What you will do —
Going through the material below, output exactly the lines from the one containing "All structures and" through the one containing "L110E, overlaid on", and no pictures.

==============================

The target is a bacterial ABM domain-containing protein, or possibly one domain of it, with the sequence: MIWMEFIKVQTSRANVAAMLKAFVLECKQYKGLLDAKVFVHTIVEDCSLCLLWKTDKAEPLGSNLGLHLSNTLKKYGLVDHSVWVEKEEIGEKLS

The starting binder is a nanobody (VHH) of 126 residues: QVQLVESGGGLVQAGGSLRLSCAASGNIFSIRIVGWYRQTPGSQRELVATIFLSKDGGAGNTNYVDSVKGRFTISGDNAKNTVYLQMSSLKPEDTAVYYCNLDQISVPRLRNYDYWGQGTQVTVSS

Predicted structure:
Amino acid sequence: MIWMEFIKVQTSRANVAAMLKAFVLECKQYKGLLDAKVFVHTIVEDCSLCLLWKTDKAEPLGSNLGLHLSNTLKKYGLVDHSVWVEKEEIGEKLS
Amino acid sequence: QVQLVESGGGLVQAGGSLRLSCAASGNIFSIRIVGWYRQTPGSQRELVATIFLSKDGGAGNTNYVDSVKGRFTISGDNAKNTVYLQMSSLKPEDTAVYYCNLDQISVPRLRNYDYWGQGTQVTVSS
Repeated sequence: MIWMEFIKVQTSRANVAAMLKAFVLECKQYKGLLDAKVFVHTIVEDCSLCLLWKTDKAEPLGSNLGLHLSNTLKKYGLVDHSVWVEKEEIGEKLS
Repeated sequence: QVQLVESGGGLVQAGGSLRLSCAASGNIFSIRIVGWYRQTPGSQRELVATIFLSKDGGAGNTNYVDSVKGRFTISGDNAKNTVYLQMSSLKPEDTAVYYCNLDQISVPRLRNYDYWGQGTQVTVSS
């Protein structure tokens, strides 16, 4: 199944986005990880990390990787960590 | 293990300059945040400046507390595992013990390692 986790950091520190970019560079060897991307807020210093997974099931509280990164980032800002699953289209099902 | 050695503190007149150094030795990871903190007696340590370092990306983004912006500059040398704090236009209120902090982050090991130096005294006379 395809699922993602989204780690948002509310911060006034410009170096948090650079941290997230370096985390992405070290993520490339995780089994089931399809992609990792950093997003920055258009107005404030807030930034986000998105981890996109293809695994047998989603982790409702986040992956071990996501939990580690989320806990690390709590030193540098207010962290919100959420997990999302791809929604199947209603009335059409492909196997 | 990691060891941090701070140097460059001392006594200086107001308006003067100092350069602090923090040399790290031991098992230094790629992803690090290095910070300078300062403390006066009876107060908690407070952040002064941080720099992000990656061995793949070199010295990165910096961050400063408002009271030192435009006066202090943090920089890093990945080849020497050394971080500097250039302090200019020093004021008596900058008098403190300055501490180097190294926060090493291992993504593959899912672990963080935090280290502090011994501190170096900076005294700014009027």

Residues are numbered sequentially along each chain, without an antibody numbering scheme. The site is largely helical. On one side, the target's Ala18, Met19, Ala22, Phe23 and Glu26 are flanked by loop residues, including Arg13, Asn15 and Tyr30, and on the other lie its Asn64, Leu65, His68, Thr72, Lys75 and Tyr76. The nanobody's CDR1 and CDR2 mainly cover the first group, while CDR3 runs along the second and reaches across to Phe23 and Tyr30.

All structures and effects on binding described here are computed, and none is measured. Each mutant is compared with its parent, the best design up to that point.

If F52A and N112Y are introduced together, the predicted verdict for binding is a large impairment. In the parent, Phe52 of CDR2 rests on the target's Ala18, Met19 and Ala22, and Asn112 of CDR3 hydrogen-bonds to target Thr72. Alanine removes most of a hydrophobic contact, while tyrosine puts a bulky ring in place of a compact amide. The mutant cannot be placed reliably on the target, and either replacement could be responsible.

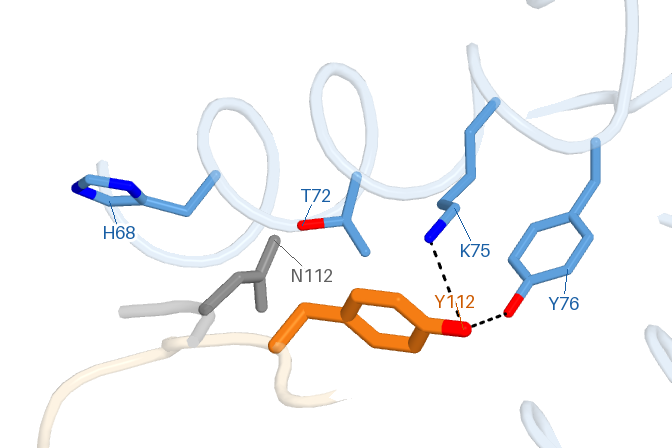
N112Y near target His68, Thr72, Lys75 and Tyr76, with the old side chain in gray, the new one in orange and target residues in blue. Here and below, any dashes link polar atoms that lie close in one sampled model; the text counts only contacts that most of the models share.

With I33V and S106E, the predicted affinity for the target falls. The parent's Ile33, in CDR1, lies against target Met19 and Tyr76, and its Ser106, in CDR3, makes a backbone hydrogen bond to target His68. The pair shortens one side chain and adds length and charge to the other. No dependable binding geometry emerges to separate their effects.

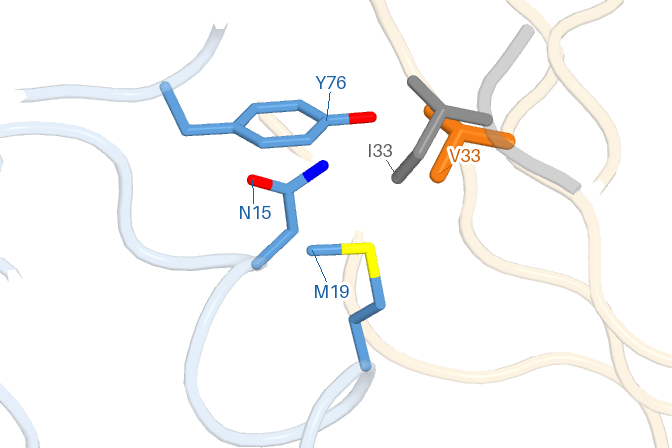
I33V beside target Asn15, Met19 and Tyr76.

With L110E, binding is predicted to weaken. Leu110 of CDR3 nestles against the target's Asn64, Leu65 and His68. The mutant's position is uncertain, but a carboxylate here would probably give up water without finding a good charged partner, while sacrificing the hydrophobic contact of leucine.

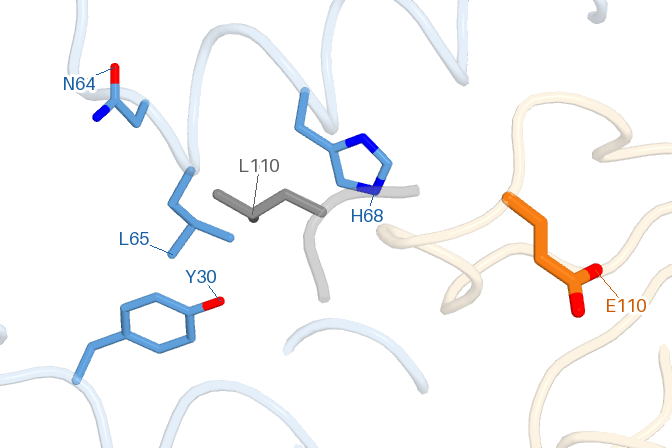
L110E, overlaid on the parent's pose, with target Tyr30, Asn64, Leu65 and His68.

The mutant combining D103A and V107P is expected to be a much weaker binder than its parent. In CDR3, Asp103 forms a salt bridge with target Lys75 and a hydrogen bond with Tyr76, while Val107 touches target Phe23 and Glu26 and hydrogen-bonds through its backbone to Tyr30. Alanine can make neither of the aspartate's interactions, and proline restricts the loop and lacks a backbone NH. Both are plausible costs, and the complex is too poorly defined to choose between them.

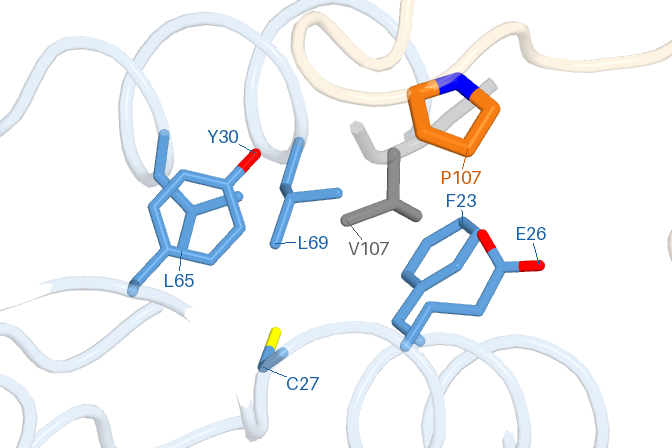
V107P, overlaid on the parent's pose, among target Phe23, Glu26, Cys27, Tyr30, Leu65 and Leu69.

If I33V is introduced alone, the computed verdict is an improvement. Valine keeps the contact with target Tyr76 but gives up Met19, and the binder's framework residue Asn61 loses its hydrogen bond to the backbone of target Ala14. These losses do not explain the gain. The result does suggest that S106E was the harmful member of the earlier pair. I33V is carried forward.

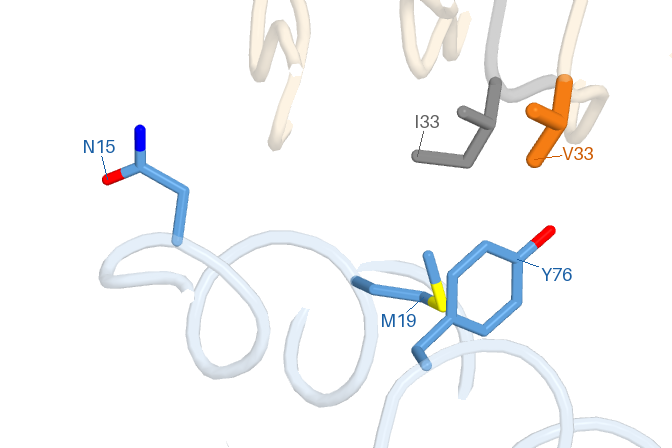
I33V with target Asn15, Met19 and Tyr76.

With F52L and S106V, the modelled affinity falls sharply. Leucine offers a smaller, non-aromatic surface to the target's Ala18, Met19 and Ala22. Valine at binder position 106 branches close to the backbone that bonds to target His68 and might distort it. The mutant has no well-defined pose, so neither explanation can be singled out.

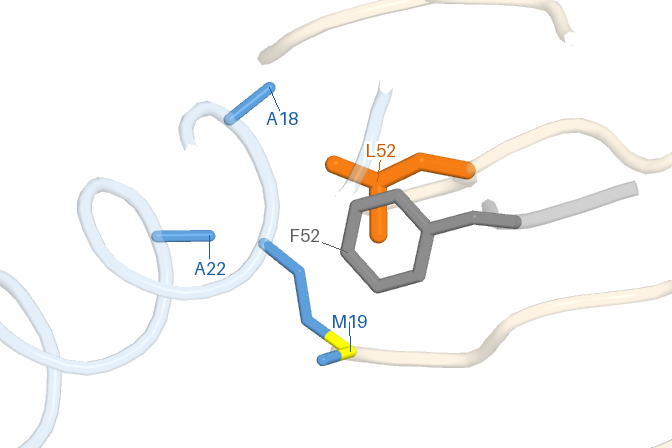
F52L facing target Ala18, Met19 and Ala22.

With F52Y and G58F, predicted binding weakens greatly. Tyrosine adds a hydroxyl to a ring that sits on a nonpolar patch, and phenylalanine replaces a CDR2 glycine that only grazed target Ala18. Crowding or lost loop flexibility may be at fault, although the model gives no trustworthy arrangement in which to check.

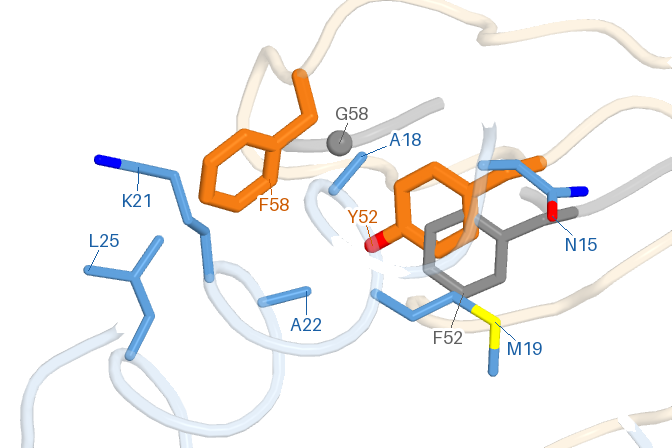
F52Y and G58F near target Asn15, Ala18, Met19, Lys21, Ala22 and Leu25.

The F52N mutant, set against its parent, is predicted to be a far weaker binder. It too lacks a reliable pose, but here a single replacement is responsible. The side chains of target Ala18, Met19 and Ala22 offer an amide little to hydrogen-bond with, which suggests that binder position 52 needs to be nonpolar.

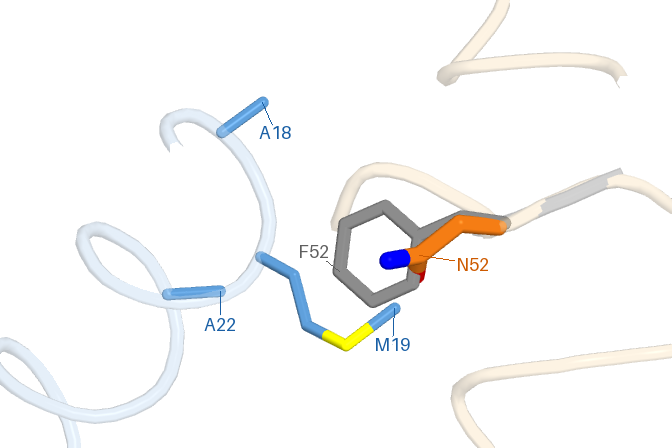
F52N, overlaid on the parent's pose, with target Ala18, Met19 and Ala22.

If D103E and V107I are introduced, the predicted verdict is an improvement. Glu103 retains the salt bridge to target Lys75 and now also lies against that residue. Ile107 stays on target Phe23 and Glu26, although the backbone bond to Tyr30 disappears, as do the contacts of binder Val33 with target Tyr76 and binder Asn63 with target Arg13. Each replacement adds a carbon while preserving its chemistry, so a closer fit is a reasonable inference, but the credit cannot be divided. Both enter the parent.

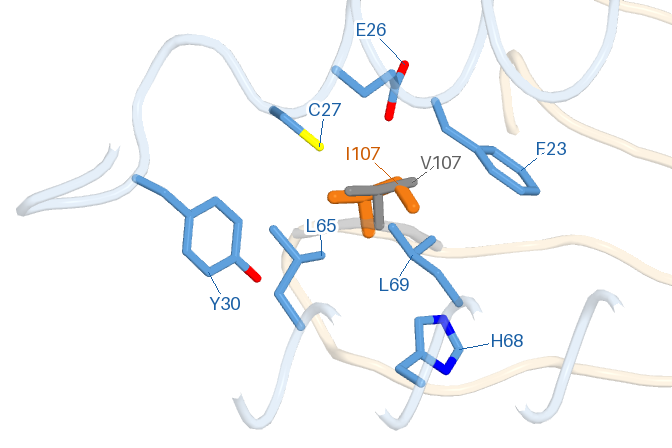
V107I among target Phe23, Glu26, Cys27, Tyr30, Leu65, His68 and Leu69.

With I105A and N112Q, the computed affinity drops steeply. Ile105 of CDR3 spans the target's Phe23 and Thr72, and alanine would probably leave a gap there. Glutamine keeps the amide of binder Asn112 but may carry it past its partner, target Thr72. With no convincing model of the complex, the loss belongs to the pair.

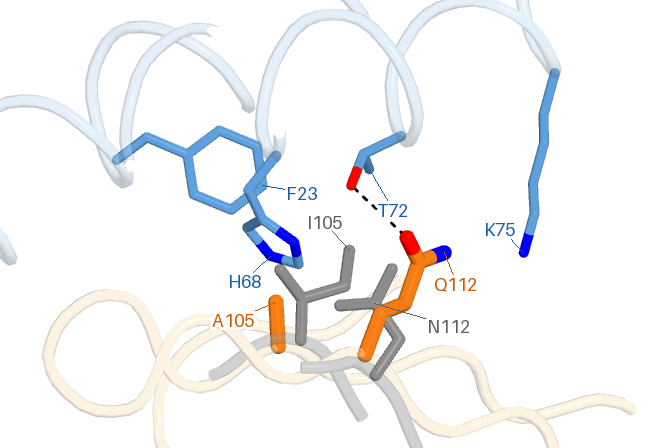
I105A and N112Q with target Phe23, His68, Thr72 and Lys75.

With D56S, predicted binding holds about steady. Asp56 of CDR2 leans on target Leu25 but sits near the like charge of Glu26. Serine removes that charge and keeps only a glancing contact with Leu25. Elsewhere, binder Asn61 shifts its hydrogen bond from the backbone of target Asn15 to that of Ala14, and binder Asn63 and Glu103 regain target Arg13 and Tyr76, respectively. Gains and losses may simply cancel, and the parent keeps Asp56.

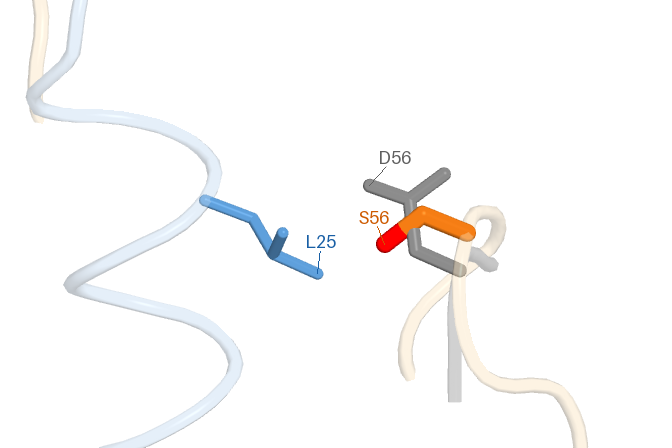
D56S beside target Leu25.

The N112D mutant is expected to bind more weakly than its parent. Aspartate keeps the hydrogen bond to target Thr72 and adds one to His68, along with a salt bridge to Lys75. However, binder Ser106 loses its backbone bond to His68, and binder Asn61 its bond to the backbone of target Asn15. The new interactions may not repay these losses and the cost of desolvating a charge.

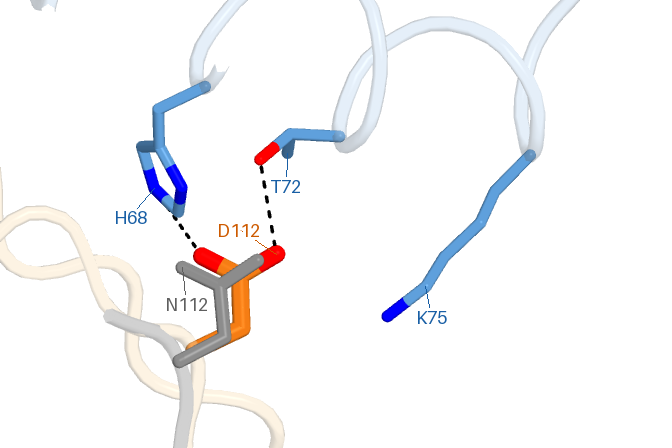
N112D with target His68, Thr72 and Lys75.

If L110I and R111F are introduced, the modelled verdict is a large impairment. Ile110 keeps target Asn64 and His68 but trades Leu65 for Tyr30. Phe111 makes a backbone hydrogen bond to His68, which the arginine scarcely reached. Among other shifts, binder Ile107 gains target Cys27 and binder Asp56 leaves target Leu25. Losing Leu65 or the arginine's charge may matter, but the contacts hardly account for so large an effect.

==============================

Task solution —
All structures and effects on binding described here are computed, and none is measured. Each mutant is compared with its parent, the best design up to that point.

If F52A and N112Y are introduced together, the predicted verdict for binding is a large impairment. In the parent, Phe52 of CDR2 rests on the target's Ala18, Met19 and Ala22, and Asn112 of CDR3 hydrogen-bonds to target Thr72. Alanine removes most of a hydrophobic contact, while tyrosine puts a bulky ring in place of a compact amide. The mutant cannot be placed reliably on the target, and either replacement could be responsible.

N112Y near target His68, Thr72, Lys75 and Tyr76, with the old side chain in gray, the new one in orange and target residues in blue. Here and below, any dashes link polar atoms that lie close in one sampled model; the text counts only contacts that most of the models share.

With I33V and S106E, the predicted affinity for the target falls. The parent's Ile33, in CDR1, lies against target Met19 and Tyr76, and its Ser106, in CDR3, makes a backbone hydrogen bond to target His68. The pair shortens one side chain and adds length and charge to the other. No dependable binding geometry emerges to separate their effects.

I33V beside target Asn15, Met19 and Tyr76.

With L110E, binding is predicted to weaken. Leu110 of CDR3 nestles against the target's Asn64, Leu65 and His68. The mutant's position is uncertain, but a carboxylate here would probably give up water without finding a good charged partner, while sacrificing the hydrophobic contact of leucine.

L110E, overlaid on the parent's pose, with target Tyr30, Asn64, Leu65 and His68.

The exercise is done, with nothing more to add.